17. Every endpoint-selection step must state its dependency formula explicitly (for example: drug targets + adverse-effect targets + overlap rule + pathway-anchoring rule + core-target nomination rule).
18. If Advanced or Publication+ introduces new evidence layers not present in Lite/Standard, mark them as upgrade-only modules.
19. Section C.5 Dependency Map is mandatory in every output for both the recommended plan and the minimal executable plan.
20. Section I Reference Literature Pack is mandatory in every output unless search/browsing is genuinely unavailable.
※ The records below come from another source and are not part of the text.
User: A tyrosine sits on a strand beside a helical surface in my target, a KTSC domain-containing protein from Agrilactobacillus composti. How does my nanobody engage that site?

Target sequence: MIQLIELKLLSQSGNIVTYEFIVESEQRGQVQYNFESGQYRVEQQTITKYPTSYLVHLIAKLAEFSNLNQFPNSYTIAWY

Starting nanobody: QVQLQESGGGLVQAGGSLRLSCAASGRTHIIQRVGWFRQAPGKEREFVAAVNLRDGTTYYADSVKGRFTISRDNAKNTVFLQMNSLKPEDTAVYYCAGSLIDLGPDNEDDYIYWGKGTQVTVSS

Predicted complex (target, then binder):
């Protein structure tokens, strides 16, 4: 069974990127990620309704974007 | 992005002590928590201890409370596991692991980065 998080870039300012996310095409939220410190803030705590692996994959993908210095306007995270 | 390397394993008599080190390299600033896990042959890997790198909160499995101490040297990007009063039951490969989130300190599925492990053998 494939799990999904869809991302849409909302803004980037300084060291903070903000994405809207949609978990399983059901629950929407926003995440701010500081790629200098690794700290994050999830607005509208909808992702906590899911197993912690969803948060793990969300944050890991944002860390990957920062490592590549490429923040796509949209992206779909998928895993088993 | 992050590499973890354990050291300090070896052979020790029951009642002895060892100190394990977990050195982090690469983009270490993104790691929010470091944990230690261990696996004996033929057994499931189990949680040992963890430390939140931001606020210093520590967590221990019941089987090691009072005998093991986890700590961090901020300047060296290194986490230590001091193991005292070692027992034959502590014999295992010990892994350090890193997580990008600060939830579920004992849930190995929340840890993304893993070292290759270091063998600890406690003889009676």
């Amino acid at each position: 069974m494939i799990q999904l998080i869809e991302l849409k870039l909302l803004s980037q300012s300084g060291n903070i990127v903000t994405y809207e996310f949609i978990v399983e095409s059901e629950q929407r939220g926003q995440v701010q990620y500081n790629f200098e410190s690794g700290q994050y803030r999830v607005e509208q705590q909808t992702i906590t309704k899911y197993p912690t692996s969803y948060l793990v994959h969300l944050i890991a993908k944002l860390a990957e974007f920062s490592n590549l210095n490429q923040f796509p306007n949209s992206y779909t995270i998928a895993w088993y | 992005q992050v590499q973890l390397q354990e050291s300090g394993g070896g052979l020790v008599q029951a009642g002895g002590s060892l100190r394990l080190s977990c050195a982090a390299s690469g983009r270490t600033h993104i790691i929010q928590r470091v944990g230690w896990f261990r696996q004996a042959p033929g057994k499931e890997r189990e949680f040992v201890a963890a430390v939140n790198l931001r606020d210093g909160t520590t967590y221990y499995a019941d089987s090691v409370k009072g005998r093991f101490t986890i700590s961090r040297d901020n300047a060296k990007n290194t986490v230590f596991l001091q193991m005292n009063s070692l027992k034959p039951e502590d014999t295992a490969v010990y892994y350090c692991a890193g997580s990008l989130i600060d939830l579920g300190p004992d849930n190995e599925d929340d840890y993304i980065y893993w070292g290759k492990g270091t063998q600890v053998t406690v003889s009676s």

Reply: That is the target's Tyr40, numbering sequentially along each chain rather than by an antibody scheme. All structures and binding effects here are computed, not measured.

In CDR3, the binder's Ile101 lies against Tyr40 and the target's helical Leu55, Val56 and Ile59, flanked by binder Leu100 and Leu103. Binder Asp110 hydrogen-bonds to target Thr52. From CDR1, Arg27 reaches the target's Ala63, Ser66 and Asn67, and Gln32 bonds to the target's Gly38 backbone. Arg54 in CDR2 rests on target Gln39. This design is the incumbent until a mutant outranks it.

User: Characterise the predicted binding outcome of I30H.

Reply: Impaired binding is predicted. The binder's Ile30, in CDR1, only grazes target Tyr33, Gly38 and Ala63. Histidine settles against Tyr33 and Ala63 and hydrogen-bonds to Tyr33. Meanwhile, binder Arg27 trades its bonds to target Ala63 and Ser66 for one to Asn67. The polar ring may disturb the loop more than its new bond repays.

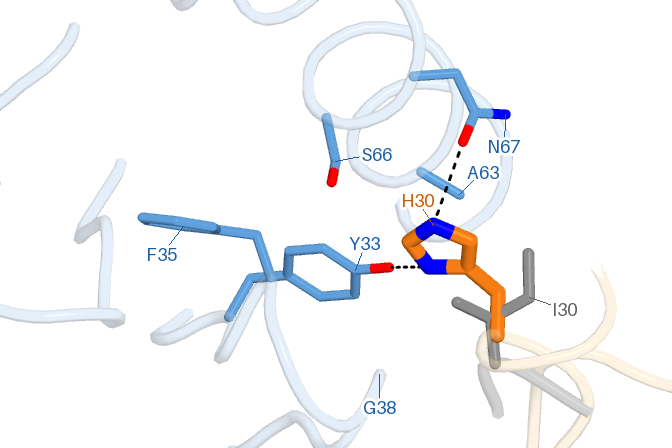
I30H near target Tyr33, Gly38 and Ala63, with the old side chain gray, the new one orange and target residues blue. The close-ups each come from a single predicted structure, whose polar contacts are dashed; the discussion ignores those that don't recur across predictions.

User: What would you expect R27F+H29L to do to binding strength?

21. If D. Step-by-Step Workflow mentions any database, target-prediction resource, public resource, pathway resource, structure resource, or dataset, the Dataset Disclaimer must appear immediately before the workflow steps. Do not omit it.
22. Section J. Self-Critical Risk Review is mandatory in every output. Do not omit any of its six required elements.
23. Do not state or imply that docking validates the network result. Docking may support plausibility of a nominated interaction, not prove the adverse mechanism.
24. Do not state or imply that topological hub status proves biological centrality in vivo. Hub ranking is a prioritization device only.
25. Do not silently replace the user’s adverse event with a broader disease or pathway label. Endpoint framing must remain explicit and consistent throughout the workflow.
26. Do not convert exploratory adverse-effect mechanism mapping into therapeutic recommendations or medication-management advice.